鐵觀云帶領英威鏢局上下兩百余人,拜祭了天地,然后帶領鏢隊威武出行。
鐵觀云一身藍色勁裝,身披英雄氅,一馬當先,白衣呂遠緊隨其后,池寒州穿著一身黑衣在后面壓陣,六十余名藍衣鏢師護送著三頂軟轎和三輛茶車從容上路。
同時,鏢局的后門打開,二十多名便裝鏢師從后院走出,消失在茫茫人海中。
李遮留守鏢局,按照年前定好的計劃秘密組建溧江刀盟,為以后維護溧江兩岸平安做準備。
鏢隊緩緩前行,出了江源縣城,穿過大片的良田,來到了第一個險地,黑松林。
黑松林樹木茂密,方圓三十余里,中間只有一條跑馬道通行,密林設伏,很難被發現。
六名鏢師兩兩一組,快馬加鞭,在可以容四車并行的跑馬道飛馳了一個來回。
然后四名鏢師飛躍入樹林兩側再次查探了一遍。
確認安全之后,鐵觀云才帶隊前行。
然而,鏢隊平安走到一半的時候,迎面卻走來一隊迎親的隊伍,吹吹打打,好不熱鬧。
突然出現的異常使鐵觀云提高了警惕,揮手示意,鏢師們握緊了手中的武器,隨時準備防衛。
呂遠悄悄勒住白馬,退到了鏢隊后方,與池寒州并馬前行,與池寒州言語了幾句,池寒州便悄悄取出了乾坤江河盤。

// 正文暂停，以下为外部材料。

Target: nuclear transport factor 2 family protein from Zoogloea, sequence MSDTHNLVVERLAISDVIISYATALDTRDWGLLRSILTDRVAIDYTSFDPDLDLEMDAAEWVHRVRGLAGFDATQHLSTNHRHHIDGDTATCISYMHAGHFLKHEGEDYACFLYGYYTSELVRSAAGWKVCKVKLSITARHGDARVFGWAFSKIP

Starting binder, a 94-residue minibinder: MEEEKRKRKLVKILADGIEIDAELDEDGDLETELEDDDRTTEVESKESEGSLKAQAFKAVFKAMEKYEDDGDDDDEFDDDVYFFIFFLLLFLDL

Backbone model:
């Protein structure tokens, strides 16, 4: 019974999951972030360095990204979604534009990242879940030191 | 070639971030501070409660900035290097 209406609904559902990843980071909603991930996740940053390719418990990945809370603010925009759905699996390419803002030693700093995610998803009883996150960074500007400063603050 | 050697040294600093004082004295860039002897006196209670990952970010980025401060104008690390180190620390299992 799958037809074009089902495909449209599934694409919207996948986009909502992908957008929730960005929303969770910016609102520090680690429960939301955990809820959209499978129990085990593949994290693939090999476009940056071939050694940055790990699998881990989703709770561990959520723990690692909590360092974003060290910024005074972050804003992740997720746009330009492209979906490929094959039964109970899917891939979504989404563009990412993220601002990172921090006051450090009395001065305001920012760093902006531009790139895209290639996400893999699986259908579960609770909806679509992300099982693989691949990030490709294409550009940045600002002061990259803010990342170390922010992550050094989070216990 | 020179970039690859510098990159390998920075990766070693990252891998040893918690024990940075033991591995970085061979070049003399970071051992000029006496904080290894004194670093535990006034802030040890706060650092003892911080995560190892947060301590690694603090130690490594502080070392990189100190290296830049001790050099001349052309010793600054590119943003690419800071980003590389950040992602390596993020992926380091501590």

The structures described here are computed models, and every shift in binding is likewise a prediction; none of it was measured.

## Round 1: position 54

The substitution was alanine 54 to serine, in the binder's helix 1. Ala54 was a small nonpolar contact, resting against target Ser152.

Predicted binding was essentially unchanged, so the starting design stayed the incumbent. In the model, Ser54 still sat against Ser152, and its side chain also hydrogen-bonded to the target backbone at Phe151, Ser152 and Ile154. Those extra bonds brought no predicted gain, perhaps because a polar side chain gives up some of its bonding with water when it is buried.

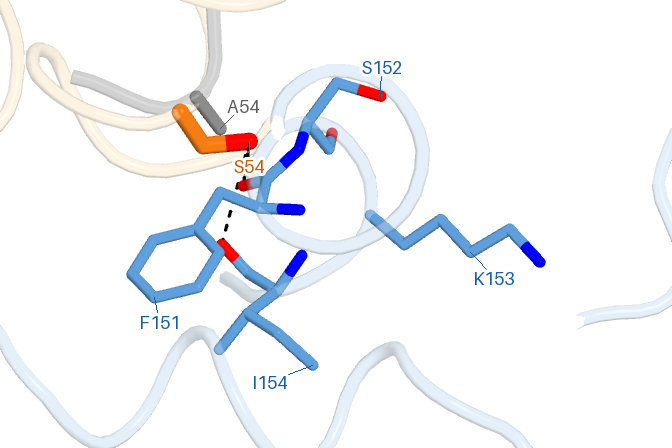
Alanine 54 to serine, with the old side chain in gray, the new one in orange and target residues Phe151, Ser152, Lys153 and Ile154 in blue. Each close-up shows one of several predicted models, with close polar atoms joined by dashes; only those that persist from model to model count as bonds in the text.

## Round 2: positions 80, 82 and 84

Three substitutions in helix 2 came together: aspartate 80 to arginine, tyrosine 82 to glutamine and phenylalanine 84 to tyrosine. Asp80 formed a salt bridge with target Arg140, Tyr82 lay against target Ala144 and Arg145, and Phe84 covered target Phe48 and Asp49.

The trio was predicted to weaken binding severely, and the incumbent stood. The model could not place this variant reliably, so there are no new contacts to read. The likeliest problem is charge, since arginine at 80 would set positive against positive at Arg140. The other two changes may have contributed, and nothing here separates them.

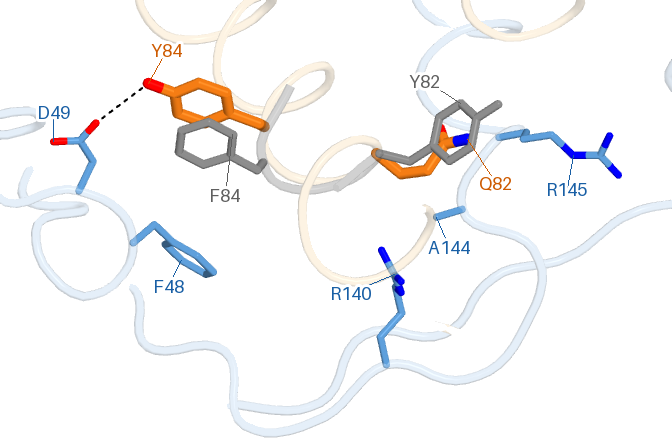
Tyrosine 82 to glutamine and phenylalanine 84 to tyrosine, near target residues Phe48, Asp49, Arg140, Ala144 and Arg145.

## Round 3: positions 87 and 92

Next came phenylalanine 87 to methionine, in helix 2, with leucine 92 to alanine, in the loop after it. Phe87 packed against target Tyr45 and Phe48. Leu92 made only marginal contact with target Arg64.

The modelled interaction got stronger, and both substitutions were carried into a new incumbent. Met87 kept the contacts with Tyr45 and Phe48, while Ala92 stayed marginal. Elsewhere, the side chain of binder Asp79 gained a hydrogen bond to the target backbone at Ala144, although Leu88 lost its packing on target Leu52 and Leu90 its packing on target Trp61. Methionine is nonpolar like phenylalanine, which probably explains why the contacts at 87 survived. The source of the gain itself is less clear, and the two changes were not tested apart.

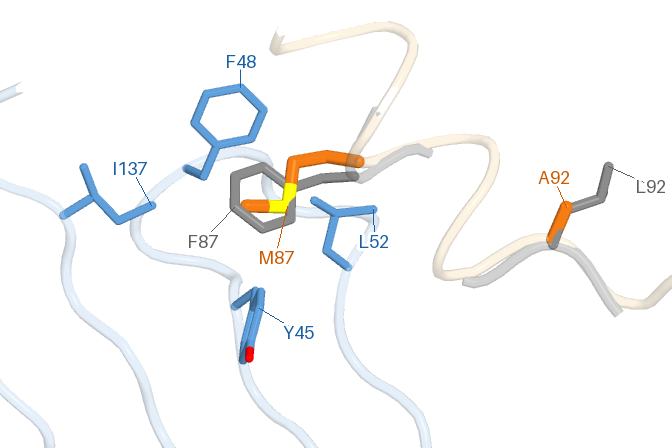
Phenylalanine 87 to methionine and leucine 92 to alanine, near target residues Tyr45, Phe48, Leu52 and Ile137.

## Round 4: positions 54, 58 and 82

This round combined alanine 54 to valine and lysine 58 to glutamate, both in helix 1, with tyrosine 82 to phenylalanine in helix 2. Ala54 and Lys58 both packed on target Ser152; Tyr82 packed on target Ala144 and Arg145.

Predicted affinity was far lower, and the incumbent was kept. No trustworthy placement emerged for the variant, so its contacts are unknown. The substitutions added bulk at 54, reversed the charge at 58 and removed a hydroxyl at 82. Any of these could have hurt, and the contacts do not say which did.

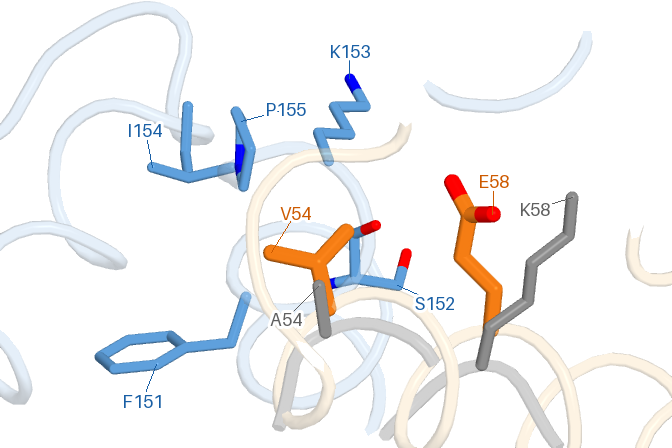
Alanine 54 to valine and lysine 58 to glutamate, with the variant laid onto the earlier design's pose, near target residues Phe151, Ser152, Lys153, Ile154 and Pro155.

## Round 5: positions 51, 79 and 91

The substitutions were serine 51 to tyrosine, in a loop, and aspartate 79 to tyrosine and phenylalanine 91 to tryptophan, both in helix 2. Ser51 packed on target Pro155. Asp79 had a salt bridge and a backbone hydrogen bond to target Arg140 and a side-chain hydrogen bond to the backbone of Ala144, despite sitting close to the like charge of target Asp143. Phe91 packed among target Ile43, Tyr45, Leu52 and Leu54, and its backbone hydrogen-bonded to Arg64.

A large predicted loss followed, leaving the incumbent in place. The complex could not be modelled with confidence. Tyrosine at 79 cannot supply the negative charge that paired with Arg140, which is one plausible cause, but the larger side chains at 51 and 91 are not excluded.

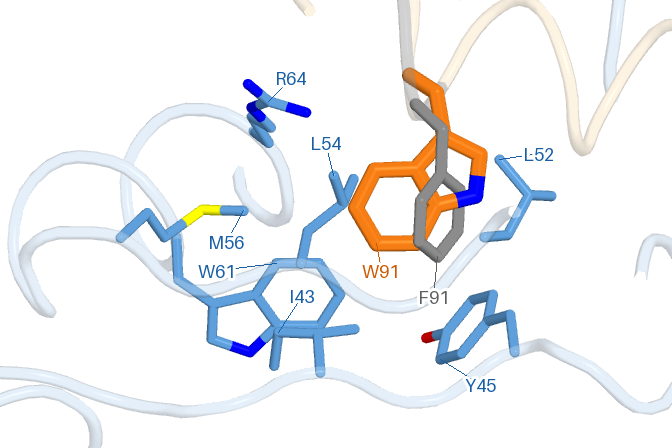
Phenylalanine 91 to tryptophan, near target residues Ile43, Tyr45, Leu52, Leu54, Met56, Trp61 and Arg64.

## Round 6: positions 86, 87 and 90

迎親的隊伍徑直走了過去,沒有意外發生,鐵觀云暗暗松了一口氣。
再回頭看時,不見了呂遠的身影。
狐疑的向后望去,只見呂遠與池寒州若無其事地跟在后邊。
就在鐵觀云回頭之時,十幾匹快馬沿著大路迎面沖來。
鐵觀云聽到馬蹄聲,拉住韁繩,停馬看去,只見黑布蒙面的黑衣人已經攔在了前方道路上。
“云峰觀前來借玲瓏寶樹一用!還請鐵鏢頭賞臉!”前面一人聲音沙啞,明顯是裝出來的。
鐵觀云剛要說話,后面傳來另一個沙啞的的聲音,卻是迎親的隊伍去而復返,“飛云浦也想借玲瓏寶樹,還請鐵鏢頭賞臉!”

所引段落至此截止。